TASK PROMPT = Where in the data below does the word "predictions" appear? Copy each line that holds it.

[Stored entries]

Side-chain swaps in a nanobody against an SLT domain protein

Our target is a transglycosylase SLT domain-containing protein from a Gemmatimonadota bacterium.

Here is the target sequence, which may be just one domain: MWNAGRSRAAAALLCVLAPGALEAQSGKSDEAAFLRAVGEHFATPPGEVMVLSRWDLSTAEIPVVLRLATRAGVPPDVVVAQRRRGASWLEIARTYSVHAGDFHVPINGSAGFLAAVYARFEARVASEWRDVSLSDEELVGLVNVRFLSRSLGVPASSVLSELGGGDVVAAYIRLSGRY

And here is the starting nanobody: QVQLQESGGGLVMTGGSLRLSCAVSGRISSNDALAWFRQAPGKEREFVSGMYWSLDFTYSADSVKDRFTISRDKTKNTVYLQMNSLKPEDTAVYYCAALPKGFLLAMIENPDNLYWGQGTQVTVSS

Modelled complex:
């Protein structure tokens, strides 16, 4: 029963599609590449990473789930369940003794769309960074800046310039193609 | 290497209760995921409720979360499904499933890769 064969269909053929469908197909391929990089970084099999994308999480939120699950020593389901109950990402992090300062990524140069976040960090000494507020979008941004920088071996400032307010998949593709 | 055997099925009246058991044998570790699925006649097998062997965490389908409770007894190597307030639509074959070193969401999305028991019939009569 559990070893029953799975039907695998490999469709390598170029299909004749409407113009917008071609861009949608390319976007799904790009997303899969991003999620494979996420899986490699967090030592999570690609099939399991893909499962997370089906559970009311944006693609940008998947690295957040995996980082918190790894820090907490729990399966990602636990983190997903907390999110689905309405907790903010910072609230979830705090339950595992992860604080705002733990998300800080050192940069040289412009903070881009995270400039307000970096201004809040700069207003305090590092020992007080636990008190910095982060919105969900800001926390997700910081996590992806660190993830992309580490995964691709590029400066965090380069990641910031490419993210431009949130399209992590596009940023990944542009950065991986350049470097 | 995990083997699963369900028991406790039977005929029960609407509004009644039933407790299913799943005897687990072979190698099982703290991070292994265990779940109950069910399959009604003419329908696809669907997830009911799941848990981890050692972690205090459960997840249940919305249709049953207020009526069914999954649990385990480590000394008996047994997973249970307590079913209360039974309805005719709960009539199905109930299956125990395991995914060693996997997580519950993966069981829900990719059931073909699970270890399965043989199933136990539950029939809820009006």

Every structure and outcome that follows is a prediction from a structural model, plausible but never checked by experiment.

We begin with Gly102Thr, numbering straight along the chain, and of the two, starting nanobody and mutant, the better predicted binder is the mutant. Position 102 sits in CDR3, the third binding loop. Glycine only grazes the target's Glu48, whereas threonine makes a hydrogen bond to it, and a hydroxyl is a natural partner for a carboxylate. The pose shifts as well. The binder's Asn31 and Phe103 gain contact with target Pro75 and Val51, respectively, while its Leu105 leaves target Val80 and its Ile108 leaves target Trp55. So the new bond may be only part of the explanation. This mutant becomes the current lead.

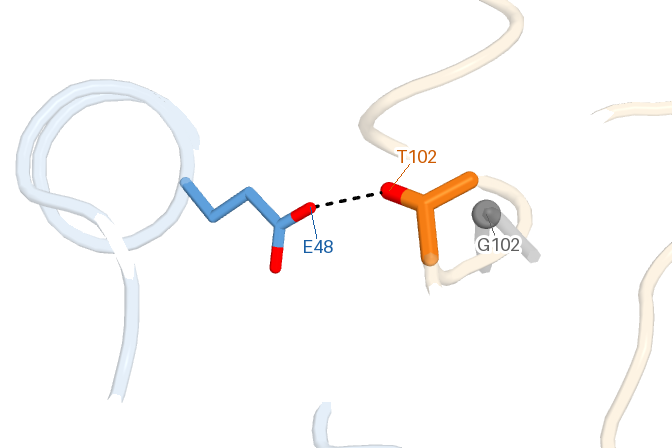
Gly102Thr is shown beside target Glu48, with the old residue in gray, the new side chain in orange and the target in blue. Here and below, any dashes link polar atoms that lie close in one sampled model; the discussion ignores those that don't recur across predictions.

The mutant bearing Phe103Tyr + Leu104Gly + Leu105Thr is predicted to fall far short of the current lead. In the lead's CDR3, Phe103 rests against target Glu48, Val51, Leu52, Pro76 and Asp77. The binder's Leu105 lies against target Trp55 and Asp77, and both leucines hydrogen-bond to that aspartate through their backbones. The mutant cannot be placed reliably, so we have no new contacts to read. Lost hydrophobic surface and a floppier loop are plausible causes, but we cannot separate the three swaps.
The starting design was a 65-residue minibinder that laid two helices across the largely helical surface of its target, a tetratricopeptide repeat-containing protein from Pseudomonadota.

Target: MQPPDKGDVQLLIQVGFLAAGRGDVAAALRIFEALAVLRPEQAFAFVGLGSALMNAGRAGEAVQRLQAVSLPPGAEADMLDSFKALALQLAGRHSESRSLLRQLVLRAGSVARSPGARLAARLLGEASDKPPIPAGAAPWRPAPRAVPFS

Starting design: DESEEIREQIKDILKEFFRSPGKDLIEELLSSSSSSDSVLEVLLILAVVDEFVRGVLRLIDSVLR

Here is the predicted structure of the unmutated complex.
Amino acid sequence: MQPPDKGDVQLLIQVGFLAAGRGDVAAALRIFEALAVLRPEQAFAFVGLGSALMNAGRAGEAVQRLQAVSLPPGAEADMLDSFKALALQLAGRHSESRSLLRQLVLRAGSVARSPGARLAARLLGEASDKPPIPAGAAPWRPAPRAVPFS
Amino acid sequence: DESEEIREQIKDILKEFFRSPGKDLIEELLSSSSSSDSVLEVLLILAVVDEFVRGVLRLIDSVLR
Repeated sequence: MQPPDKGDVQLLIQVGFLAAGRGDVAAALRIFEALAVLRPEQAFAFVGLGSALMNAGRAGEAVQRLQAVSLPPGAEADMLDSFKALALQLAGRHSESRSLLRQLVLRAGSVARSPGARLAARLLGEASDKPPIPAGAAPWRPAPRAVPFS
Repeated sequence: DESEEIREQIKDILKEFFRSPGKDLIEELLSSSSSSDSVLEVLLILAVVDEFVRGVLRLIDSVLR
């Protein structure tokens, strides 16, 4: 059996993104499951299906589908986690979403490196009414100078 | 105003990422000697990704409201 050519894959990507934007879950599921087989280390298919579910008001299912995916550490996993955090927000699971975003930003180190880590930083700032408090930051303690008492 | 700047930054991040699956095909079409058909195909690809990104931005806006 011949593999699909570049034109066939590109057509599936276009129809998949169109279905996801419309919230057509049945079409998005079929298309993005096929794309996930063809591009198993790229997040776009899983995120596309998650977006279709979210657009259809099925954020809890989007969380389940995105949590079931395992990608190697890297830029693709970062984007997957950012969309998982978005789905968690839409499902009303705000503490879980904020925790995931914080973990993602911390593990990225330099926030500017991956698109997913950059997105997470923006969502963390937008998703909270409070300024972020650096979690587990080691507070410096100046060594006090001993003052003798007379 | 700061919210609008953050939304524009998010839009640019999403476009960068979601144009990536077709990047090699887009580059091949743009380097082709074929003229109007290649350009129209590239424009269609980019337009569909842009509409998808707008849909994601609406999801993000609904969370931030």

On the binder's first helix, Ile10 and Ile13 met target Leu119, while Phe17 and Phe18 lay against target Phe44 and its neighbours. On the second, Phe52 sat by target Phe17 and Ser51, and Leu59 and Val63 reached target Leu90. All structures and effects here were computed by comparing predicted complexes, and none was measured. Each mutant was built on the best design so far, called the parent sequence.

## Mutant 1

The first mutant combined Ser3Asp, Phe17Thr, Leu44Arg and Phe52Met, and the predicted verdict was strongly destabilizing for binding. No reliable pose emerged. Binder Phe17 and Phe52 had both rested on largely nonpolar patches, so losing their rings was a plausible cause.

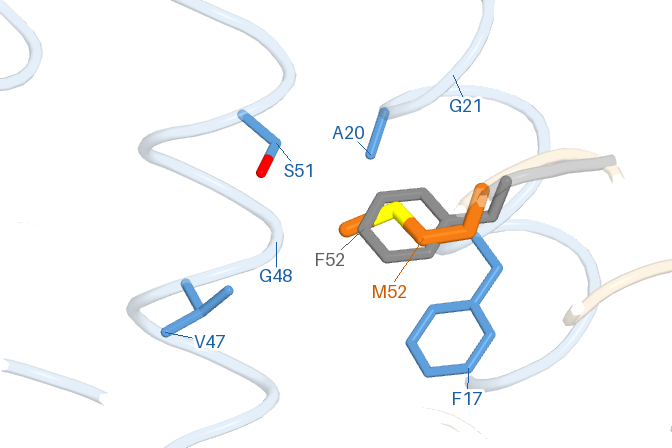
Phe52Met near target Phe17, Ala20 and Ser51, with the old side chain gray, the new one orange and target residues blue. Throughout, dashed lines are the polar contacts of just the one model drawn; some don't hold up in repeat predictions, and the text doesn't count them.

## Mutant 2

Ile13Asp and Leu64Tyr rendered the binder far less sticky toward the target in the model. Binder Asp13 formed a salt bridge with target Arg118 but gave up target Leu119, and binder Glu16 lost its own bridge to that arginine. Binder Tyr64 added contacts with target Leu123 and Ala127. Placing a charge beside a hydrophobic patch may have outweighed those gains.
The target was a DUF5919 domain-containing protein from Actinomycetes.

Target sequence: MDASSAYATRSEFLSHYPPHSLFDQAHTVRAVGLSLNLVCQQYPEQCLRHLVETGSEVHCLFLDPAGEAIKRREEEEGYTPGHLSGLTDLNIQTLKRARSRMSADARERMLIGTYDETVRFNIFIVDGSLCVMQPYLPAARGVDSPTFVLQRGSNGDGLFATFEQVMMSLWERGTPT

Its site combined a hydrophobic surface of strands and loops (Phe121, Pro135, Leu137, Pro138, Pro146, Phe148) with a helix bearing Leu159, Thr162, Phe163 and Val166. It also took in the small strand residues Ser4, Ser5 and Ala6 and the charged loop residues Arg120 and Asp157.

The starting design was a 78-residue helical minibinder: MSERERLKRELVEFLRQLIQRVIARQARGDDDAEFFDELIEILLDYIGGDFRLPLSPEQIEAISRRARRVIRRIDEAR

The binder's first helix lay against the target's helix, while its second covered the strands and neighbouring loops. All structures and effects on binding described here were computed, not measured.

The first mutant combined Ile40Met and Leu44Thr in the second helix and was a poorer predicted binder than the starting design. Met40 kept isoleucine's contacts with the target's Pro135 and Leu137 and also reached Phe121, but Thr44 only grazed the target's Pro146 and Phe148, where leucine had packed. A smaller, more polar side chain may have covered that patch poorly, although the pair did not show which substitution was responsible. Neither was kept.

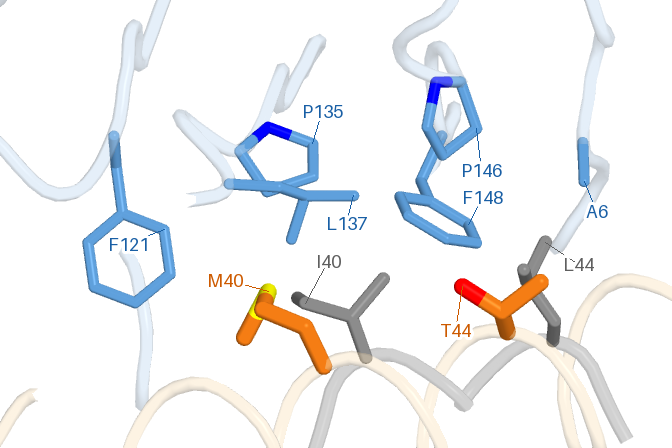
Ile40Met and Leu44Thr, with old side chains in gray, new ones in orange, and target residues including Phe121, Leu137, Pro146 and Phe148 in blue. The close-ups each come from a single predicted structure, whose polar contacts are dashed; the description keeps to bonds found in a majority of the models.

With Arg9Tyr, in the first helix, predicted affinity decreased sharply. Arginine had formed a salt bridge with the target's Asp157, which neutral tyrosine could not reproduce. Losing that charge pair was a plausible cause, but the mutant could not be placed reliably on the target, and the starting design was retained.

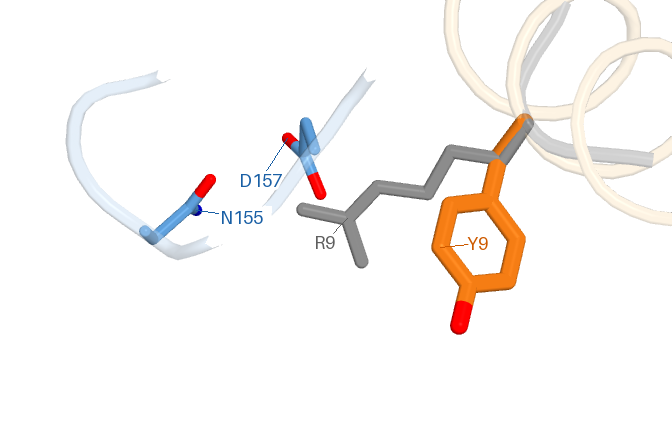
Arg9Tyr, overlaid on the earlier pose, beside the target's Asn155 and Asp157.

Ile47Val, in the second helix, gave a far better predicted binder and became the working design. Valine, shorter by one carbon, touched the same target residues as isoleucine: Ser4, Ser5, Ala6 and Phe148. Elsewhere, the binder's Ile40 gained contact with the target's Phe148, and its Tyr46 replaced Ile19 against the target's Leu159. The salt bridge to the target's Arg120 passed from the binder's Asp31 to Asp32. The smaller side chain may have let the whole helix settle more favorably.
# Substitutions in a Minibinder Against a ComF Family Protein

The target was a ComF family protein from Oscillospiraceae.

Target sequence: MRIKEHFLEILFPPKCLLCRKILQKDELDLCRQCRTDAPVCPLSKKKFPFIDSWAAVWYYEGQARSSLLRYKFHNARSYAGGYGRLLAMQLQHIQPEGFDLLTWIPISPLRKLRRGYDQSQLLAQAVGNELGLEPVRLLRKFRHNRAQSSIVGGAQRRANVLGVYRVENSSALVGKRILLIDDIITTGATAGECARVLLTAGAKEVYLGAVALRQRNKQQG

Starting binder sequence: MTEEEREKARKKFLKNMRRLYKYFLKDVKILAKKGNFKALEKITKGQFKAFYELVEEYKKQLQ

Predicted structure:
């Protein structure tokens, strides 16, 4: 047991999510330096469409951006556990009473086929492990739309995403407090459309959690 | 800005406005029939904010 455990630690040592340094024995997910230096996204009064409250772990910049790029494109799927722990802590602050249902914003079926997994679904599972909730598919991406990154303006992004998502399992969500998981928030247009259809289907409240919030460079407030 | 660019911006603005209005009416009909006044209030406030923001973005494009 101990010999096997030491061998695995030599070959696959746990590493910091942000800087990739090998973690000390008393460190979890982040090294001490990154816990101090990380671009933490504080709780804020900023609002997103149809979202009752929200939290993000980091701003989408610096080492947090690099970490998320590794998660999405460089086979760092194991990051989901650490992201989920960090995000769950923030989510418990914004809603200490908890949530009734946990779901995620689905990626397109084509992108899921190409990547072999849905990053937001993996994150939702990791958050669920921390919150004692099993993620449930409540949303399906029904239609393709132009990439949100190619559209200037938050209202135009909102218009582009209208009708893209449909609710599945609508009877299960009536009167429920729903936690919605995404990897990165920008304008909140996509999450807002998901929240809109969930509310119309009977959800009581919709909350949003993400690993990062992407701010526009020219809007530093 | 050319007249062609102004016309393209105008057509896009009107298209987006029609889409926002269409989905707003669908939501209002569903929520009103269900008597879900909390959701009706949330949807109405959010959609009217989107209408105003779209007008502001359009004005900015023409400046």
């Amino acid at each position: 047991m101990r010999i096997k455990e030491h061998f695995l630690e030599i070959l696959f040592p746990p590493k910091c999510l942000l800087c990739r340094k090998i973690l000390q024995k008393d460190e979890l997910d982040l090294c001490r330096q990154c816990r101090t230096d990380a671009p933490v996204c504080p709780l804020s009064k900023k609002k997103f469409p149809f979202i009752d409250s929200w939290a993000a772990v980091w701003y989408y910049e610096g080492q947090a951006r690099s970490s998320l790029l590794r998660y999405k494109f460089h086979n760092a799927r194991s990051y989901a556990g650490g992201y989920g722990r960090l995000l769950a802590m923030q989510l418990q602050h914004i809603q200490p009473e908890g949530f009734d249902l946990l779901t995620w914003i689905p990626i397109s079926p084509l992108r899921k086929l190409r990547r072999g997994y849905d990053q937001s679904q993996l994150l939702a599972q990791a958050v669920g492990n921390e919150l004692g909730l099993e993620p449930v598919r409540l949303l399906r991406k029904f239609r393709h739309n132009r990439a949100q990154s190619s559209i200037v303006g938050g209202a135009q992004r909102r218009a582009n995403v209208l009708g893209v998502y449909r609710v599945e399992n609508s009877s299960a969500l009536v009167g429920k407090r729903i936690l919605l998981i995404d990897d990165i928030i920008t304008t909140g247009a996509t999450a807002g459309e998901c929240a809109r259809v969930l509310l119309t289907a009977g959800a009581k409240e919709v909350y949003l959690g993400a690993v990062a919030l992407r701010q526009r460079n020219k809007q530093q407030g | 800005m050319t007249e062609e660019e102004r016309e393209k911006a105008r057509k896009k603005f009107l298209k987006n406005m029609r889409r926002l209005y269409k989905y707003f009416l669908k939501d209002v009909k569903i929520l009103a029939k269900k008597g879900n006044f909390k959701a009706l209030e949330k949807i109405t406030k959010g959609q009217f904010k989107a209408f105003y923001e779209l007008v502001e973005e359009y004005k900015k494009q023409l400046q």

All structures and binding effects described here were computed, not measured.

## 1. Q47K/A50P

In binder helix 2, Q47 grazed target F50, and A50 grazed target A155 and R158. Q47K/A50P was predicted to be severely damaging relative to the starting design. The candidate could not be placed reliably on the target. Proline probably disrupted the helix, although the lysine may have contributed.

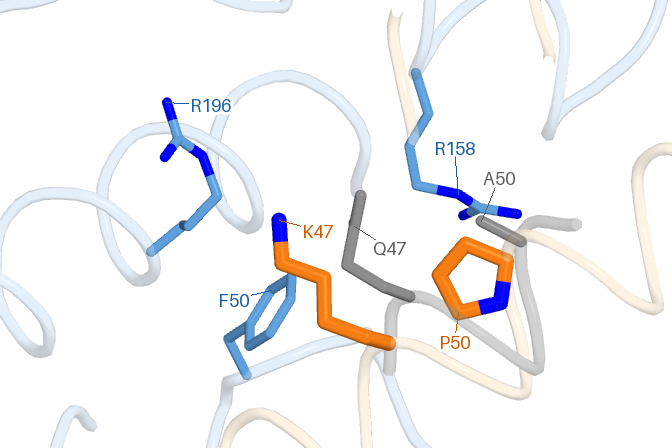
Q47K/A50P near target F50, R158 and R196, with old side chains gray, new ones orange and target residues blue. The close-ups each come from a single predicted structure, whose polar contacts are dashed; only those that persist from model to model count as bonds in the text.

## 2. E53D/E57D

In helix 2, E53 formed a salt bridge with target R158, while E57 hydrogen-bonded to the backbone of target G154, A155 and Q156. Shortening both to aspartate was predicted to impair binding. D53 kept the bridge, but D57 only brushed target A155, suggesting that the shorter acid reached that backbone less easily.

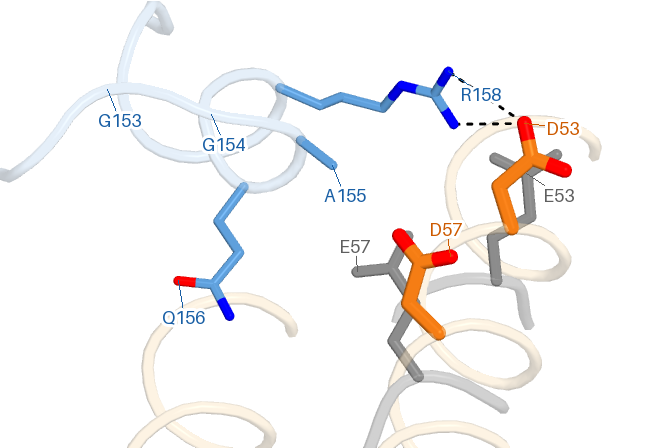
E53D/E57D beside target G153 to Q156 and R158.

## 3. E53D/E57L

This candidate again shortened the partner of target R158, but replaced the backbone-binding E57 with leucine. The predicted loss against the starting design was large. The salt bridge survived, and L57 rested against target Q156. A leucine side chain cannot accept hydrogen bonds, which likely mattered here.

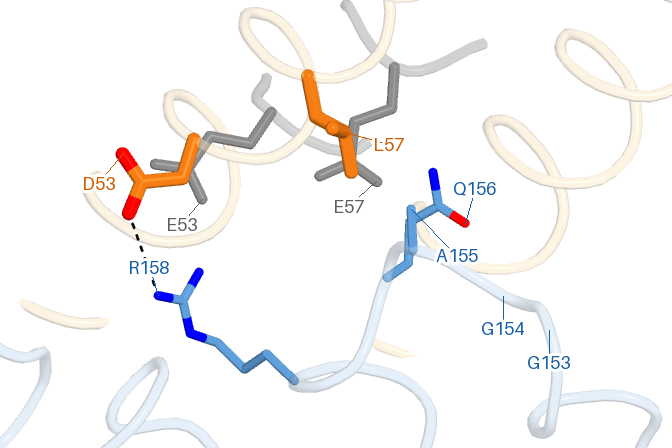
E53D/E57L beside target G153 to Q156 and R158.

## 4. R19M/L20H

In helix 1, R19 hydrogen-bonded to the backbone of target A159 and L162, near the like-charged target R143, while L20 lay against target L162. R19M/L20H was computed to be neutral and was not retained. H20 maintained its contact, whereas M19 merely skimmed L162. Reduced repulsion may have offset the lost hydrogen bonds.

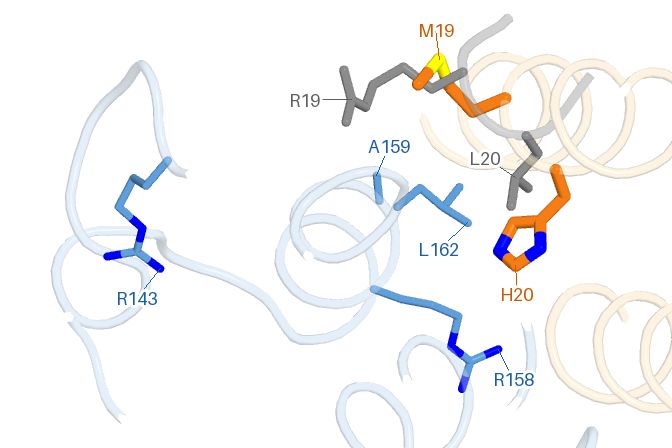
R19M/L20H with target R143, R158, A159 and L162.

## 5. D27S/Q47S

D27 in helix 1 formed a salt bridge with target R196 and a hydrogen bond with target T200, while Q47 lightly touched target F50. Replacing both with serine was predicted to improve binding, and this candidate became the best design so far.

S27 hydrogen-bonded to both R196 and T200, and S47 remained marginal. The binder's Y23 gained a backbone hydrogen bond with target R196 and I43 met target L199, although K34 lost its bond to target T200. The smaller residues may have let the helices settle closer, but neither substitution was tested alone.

REPLY =
Gly102Thr is shown beside target Glu48, with the old residue in gray, the new side chain in orange and the target in blue. Here and below, any dashes link polar atoms that lie close in one sampled model; the discussion ignores those that don't recur across predictions.
Phe52Met near target Phe17, Ala20 and Ser51, with the old side chain gray, the new one orange and target residues blue. Throughout, dashed lines are the polar contacts of just the one model drawn; some don't hold up in repeat predictions, and the text doesn't count them.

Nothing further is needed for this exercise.